The House of Delegates approved the ban weeks ago, by a vote of 132-4.
But the legislation, which was originally proposed as emergency legislation, has since been amended by the Senate Finance Committee, delaying any action for more than a year, to July 1 next year.
The Senate version also says state regulations of lead in consumer products would be superceded by any standards the federal government might adopt, even if they are less stringent than Maryland's.
Finally, one amendment would exempt some lead-containing products that might still be hazardous if chewed or swallowed, advocates say.
"They've really just blown a hole in the bill," said Del. James W. Hubbard, a Prince George's County Democrat who sponsored the House bill.
Ruth Ann Norton, executive director of the Coalition to End Childhood Lead Poisoning, said the changes, made last week by the committee, are "corporate influence at its worst."

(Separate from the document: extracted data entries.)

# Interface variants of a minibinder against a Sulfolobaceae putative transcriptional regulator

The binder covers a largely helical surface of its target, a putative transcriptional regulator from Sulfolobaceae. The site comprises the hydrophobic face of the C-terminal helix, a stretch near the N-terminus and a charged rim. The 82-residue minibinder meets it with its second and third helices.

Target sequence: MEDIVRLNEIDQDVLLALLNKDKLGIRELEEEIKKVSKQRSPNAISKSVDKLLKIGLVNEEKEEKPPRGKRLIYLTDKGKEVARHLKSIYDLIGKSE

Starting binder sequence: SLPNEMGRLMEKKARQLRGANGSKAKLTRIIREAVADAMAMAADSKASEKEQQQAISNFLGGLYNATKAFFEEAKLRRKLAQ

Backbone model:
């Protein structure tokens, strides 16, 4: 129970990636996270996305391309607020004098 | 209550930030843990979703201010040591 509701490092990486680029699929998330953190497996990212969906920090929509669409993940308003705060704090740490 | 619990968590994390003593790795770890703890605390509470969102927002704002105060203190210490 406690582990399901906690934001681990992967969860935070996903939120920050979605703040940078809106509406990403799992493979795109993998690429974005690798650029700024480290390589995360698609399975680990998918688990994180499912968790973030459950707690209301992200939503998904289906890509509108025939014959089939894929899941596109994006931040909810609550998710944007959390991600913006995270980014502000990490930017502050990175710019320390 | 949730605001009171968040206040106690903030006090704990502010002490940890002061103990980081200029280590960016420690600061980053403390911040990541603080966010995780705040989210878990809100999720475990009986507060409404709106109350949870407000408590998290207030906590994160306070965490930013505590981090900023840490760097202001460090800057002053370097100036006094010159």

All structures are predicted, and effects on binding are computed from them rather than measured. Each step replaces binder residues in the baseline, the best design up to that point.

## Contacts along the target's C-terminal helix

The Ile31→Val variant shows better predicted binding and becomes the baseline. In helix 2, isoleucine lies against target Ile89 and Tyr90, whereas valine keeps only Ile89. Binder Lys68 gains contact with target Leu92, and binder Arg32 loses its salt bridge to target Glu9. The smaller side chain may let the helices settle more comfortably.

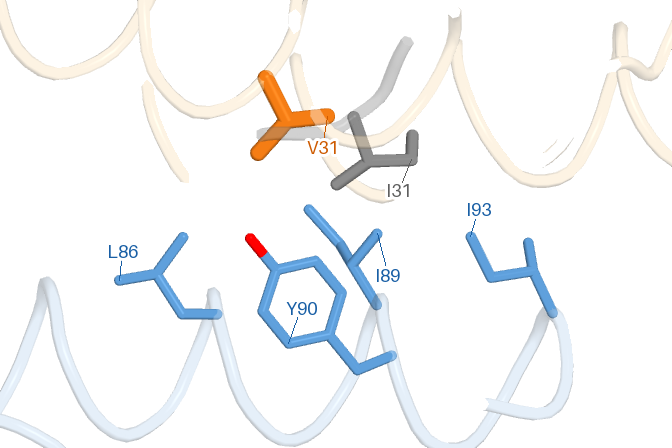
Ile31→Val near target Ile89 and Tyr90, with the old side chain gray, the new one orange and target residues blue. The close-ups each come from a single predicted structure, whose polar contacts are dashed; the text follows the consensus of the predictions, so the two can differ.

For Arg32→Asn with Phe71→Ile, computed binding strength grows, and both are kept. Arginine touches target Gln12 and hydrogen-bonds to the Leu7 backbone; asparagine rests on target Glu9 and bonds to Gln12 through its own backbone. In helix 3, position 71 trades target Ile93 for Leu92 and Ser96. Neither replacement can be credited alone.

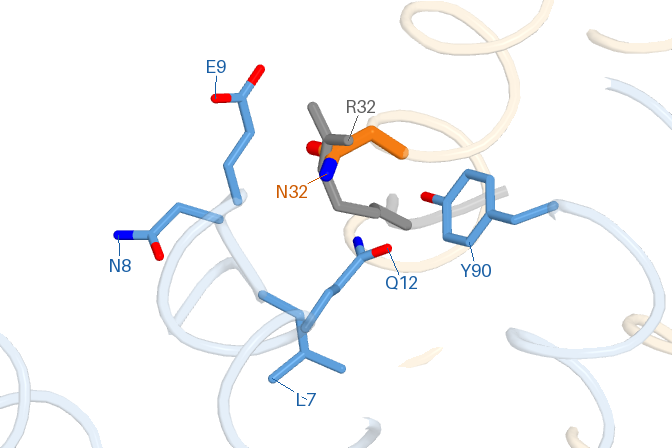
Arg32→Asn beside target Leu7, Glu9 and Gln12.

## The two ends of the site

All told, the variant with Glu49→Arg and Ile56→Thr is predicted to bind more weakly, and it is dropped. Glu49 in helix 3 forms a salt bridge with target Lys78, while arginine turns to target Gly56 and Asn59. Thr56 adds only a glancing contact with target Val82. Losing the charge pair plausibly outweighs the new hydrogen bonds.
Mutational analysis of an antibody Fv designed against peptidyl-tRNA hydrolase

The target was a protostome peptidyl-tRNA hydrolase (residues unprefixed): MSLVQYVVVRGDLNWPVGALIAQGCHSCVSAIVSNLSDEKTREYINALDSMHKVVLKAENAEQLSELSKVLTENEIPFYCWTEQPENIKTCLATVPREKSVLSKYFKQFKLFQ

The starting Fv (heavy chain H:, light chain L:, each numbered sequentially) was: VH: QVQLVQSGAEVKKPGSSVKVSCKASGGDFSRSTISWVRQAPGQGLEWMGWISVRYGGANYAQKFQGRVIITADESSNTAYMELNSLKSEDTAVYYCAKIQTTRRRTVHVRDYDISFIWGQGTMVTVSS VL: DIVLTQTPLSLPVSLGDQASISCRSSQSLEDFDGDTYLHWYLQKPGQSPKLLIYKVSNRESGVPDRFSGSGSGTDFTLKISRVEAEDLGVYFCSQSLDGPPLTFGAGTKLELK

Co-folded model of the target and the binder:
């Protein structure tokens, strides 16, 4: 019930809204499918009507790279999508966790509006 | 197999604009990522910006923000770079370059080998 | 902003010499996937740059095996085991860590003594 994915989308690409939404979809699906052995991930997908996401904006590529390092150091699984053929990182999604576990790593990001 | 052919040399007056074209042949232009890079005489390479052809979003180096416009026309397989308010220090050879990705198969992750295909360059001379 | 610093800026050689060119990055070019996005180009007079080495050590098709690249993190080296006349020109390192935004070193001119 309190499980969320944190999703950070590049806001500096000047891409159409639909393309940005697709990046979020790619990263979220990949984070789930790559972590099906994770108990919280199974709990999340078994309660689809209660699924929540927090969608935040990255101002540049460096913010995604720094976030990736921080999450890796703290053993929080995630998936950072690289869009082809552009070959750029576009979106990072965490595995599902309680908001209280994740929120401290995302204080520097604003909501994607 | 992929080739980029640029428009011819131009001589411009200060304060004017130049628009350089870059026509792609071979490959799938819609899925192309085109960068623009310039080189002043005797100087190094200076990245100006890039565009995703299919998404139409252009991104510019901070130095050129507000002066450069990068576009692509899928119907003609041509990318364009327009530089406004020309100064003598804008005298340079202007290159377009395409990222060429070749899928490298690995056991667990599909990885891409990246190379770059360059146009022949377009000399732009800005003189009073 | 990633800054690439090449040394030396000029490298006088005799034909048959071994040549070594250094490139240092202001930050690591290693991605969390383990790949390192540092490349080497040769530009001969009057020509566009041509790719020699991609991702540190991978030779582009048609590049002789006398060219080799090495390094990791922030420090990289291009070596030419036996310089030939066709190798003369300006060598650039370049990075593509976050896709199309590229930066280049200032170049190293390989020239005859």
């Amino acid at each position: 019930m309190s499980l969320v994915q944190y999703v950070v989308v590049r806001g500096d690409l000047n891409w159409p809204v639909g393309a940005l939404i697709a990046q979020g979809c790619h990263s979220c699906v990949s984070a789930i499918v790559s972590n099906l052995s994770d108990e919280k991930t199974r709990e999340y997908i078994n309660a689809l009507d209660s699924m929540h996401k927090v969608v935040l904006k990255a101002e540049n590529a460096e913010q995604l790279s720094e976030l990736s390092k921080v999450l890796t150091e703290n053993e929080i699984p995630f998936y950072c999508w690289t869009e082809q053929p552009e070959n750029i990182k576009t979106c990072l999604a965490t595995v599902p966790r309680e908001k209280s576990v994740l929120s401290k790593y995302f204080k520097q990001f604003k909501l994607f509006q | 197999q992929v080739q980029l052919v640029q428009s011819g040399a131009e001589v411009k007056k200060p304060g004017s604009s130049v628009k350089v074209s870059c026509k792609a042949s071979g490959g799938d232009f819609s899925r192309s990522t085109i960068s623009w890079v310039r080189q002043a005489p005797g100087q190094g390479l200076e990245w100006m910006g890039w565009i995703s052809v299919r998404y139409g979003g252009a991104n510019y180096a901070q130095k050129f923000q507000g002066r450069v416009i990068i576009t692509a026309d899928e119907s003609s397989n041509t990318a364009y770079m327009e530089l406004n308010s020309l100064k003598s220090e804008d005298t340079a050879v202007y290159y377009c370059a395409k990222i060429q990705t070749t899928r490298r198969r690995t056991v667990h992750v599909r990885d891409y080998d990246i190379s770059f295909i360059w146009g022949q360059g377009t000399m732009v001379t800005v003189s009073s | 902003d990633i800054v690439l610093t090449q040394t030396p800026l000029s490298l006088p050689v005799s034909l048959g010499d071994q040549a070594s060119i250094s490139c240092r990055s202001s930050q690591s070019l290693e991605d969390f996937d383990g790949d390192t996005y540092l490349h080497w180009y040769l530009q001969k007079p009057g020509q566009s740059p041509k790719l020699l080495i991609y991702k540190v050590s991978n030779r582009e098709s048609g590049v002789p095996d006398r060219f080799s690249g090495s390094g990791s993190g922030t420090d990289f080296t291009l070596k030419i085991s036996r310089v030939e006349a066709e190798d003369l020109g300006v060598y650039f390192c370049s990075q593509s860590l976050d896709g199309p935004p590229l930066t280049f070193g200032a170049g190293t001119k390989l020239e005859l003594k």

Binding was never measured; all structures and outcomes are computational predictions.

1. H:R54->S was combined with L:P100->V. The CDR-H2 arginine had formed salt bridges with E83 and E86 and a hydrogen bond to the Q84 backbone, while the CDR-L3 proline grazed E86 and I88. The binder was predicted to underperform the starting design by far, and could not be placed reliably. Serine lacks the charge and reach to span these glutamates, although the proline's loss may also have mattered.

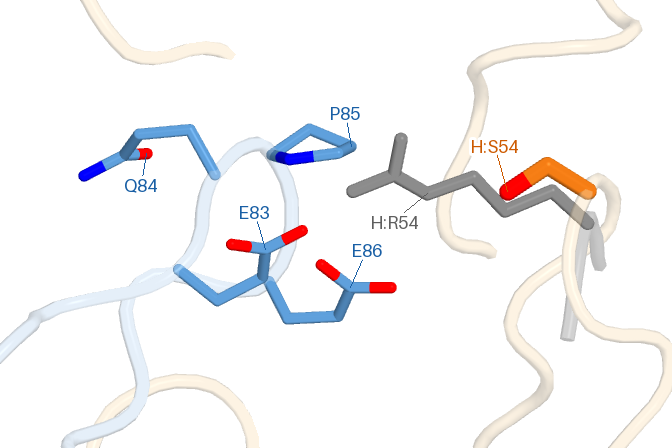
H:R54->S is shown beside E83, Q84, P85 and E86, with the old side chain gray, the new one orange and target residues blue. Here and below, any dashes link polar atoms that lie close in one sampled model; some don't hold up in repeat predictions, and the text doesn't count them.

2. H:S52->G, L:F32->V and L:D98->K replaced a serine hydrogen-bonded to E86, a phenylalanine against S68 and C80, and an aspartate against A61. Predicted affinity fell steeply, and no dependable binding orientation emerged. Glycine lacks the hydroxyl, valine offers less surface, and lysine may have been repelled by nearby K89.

She charged that the amendments were proposed to the committee after public hearings on the bill by a lobbyist for the toy industry, D. Robert Enten.
Enten declined to comment, relaying questions to his client, the Toy Industry Association, which did not respond.
But Sen. Thomas "Mac" Middleton, chairman of the Finance Committee, said the changes were needed to get a majority of his panel to back the legislation.
"I want a bill," said Middleton, a Charles County Democrat. "And what I gathered from my members, if they couldn't make some changes to the bill, they weren't going to support it. And those were the compromise changes."
Maryland is one of a handful of states weighing lead-products bans after revelations last year that some imported toys were either coated with lead paint or contained lead in their metal parts. Congress also is considering new restrictions.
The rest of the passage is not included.